Indeed, self-driving cars will require machine learning techniques on a vast amount of data sets in order to adapt to any given environment or landscape which will require multi-access edge computing (MEC). MEC is a technology which will be enabled by 5G and will have an immense impact on the deployment of smart city technologies.
Multi-Access Edge Computing (MEC)
This cloud-based service environment will allow for high throughput and ultra-low latency to be applied to several use cases which require real-time services/responses and improve them greatly. When it comes to traditional network architectures, latency was always an issue due to traffic and the inability to handle such traffic.
Apart from giving self-driving cars the ability to work with the utmost efficiency and safety, some other use cases include video-monitoring and IoT powered devices.
Video monitoring often creates a colossal amount of data and this is where edge computing comes in as it could allow for significant analytics and processing which would in turn result in higher reliability in terms of pattern recognition and motion detection. This would prove useful with regards to CCTV within cities and will ultimately increase safety levels to an all-time high.

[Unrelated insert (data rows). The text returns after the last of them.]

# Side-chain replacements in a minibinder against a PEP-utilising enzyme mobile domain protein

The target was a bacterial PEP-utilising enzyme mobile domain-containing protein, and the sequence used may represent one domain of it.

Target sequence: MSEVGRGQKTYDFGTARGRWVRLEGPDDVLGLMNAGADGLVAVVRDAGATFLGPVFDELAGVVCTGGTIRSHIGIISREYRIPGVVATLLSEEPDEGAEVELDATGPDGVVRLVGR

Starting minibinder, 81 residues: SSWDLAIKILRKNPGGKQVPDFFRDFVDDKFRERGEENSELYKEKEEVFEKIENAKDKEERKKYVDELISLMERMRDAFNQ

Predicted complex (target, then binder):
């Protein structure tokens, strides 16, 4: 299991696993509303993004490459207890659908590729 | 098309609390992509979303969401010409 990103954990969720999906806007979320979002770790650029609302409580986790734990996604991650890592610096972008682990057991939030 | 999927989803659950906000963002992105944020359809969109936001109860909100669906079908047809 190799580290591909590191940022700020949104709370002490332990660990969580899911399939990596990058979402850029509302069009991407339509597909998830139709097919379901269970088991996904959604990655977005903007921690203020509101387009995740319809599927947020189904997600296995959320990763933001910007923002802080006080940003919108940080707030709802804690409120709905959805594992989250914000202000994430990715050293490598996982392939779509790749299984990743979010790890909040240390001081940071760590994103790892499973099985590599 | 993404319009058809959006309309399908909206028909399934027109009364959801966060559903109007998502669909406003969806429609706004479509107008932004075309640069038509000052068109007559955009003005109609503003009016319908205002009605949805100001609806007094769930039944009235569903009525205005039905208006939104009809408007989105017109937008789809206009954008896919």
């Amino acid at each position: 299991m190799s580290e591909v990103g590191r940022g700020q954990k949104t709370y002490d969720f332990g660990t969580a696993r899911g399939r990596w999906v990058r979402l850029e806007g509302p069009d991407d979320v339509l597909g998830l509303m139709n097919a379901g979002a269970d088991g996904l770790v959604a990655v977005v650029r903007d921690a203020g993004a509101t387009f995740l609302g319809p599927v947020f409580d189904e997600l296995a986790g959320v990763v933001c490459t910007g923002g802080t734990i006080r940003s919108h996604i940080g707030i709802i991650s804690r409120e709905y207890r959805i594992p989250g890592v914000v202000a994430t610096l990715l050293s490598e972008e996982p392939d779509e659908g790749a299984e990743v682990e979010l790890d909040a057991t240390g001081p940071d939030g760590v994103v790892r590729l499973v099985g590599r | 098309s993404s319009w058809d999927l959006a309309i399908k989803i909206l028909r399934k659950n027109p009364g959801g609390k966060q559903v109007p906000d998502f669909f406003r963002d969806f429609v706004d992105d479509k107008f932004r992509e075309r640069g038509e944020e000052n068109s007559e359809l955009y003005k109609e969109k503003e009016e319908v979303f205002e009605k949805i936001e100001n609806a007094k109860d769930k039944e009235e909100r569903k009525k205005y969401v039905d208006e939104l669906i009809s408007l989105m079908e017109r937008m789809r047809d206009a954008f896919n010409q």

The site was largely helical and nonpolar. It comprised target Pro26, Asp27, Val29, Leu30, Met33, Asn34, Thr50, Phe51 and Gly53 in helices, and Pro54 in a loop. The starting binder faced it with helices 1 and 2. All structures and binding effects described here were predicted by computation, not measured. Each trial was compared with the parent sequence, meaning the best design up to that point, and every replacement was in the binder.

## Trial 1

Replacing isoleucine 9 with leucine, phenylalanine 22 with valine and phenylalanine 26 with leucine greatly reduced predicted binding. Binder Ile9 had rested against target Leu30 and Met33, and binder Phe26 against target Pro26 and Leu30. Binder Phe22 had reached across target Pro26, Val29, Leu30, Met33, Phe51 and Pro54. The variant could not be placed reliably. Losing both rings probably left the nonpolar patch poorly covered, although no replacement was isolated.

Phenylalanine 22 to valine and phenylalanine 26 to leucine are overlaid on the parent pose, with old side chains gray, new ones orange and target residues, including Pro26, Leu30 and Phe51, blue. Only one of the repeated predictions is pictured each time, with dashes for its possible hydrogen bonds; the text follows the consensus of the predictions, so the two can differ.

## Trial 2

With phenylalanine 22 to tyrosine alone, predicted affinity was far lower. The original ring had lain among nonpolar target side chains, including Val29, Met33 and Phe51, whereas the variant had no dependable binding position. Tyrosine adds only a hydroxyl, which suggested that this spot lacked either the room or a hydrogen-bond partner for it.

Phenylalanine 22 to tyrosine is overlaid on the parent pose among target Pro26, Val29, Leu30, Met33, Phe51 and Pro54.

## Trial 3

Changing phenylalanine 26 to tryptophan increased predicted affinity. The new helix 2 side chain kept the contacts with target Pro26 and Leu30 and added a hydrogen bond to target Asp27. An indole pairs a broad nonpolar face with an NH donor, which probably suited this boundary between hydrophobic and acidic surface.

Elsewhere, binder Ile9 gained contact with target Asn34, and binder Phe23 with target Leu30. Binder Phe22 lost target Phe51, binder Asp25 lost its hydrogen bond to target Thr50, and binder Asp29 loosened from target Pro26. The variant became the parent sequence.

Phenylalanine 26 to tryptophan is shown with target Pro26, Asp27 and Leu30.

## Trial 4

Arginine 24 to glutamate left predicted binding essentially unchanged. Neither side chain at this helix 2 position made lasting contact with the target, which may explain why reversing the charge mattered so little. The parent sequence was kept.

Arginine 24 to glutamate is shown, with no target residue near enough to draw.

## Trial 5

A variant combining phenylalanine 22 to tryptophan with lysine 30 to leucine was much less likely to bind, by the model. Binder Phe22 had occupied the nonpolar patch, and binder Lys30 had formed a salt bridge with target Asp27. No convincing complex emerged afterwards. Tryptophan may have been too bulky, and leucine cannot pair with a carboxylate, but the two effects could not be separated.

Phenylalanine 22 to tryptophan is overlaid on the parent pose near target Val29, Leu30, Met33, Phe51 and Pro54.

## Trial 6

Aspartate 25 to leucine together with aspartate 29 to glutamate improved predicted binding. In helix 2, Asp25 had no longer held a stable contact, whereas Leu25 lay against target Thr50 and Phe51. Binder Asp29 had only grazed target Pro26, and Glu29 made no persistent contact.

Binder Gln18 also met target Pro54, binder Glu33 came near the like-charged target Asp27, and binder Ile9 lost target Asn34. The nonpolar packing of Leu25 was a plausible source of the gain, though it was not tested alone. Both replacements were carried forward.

In the case of IoT, it also generates a huge amount of data which would need to be aggregated in order to be analyzed, understood and used to control a specific environment. MEC would enable large data transfers and analytics to take place both at the edge of the network and close to the IoT clusters. In other words, the data generated by IoT-powered devices would be processed at the network edge which decrease energy consumption and bandwidth.
Some other use cases that would benefit from this 5G enabled technology are waste management, smart parking, water meter measurement, smart lighting and environmental monitoring.
Becoming more environmentally friendly is a necessity for the world right now and smart city technologies could help ensure that. The data that could be collected from vehicles and pedestrians, could give a great deal of insight into common habits which would, for instance, ensure that street lamps be dimmed or switched off and only activated once someone passes by so as to better conserve energy. This could also be applied to escalators and revolving doors, among others, to cut down energy usage.
5G will enable this by supporting a large amount of sensors which are needed for smart cities as they require a colossal amount of connectivity. 5G would ensure that a great deal more devices will be able to connect, way more than ever possible.
4G often cannot handle mass connectivity in a small area, this has been evident in situations such as when people try to upload posts onto their social media at a concert or a stadium where it would probably be too crowded. However, with 5G and the increased power that it will bring, it would allow for greater connectivity and make networks more intuitive which will result in a boost in the capacity of small cell networks.
The mobile connectivity benefits 5G can bring will make data transmission smoother, make way for real-time analytics for both public and private enterprises to benefit from, and simplify a wide range of use cases ranging from simple tracking systems for buses to remote surgeries.
The advent of 5G will give smart cities a considerable boost and as the world becomes more and more connected and more cities deploy the next-generation technology, the potential smart cities will offers are endless.